Comme pour les données de santé humaine, les données de santé animale sont riches, stratégiques et sensibles. Leur compromission entraîne des risques majeurs.

Risque sanitaire : un blocage des systèmes de suivi de troupeau peut fausser un diagnostic, retarder la détection des maladies ou compromettre la gestion des traitements.

Risque économique : la perte de traçabilité — qu’il s’agisse de données de troupeau ou d’archives de filière — ou l’indisponibilité d’outils essentiels au diagnostic peut provoquer l’arrêt brutal d’une activité et générer des pertes considérables.

Risque de réputation : avec la sensibilité connue du grand public sur les sujets sanitaires, une fuite de données sensibles ou une campagne de désinformation peuvent altérer la confiance des consommateurs et nuire aux filières.

Quel est le niveau de maturité face aux risques et menaces encourus ?

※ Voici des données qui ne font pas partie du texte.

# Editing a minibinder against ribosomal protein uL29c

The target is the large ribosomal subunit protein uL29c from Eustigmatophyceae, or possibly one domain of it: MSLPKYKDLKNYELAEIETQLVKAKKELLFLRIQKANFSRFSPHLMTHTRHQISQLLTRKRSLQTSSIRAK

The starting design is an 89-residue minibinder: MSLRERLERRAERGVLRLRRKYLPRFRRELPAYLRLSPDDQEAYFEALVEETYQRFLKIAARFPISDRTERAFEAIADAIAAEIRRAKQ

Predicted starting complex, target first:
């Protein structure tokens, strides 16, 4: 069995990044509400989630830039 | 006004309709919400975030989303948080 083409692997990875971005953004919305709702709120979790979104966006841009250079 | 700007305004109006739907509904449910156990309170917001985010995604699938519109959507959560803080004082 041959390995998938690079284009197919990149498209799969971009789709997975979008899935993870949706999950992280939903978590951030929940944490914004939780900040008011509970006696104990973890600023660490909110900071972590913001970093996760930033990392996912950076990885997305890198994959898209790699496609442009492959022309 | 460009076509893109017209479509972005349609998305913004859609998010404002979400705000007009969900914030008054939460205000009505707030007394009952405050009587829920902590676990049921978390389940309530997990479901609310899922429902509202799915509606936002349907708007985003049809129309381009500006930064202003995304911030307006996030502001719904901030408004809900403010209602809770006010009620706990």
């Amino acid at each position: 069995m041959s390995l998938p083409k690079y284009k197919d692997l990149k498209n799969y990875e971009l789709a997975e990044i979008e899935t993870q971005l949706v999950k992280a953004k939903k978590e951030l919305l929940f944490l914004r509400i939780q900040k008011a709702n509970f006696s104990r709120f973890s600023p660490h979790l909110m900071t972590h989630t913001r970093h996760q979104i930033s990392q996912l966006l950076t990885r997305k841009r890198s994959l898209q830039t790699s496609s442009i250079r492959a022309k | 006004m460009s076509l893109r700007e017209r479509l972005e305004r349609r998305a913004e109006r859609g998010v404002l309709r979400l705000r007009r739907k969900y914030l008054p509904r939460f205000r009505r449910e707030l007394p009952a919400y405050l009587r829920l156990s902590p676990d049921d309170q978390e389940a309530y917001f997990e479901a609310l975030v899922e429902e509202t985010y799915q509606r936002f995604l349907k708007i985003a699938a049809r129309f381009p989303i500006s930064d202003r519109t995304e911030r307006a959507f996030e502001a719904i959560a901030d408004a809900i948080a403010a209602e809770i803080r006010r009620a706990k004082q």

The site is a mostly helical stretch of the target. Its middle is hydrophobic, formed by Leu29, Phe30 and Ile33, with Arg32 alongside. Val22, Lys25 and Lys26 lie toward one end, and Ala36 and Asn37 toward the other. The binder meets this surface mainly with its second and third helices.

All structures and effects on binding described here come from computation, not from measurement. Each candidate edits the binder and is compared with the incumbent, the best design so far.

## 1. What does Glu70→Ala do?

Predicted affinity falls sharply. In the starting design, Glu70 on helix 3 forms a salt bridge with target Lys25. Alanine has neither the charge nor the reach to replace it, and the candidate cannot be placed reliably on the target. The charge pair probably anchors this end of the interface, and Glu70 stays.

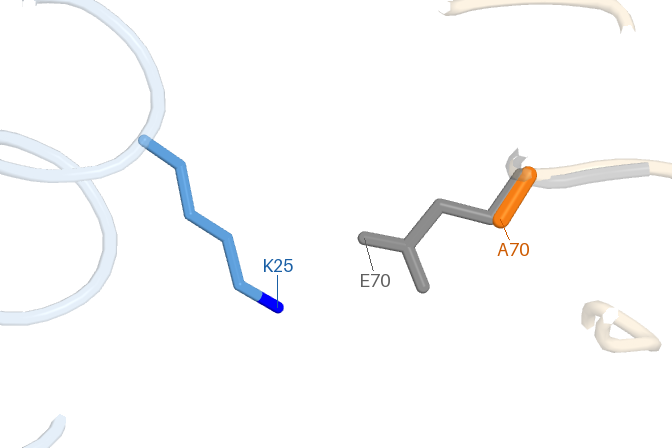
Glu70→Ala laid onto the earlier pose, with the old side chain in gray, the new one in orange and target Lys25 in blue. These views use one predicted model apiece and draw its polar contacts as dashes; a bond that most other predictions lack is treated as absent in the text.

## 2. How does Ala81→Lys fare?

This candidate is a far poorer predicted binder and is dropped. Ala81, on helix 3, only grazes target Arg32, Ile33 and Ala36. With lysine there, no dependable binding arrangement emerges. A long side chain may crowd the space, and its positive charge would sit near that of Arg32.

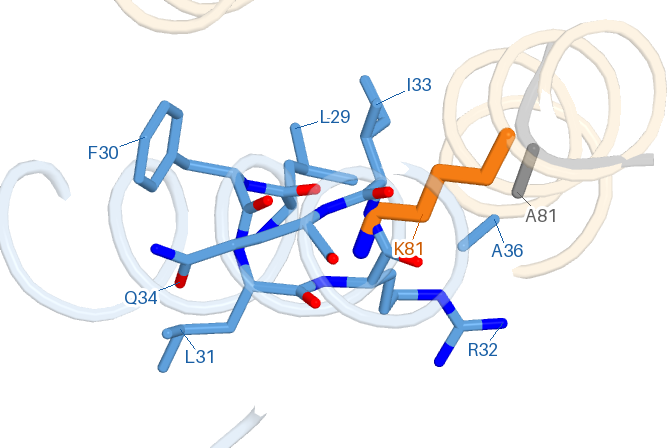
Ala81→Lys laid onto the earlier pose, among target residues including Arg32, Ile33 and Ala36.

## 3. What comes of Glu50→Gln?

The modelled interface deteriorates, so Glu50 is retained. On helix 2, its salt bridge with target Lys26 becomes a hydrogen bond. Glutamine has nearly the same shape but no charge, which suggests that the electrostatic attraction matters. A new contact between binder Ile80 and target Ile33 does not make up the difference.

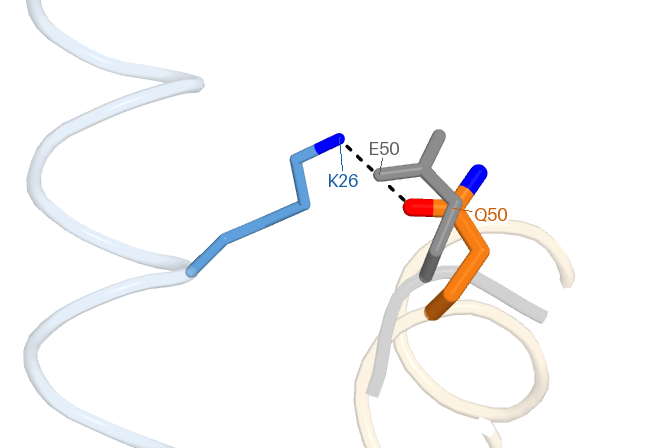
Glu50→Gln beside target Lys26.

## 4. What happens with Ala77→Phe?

 Au-delà des attaques d’opportunités pour des raisons financières avec demande de paiement de rançons, nombre d’acteurs malveillants peuvent avoir des intérêts dans la déstabilisation de la filière, qu’il s’agisse d’hacktivistes/activistes ou d’acteurs étatiques.  En France, l’élevage est un secteur économique important. La France est le 6ème exportateur mondial de produits agricoles et agroalimentaires. Au niveau Européen, la France est un des leaders sur le marché : premier pour la production de viande bovine, second en tant que producteur laitier ; elle détient le 3ème cheptel porcin. Ce qui en fait un acteur clé pour le pays, mais aussi la communauté européenne et donc une cible pour les entreprises ou états concurrents.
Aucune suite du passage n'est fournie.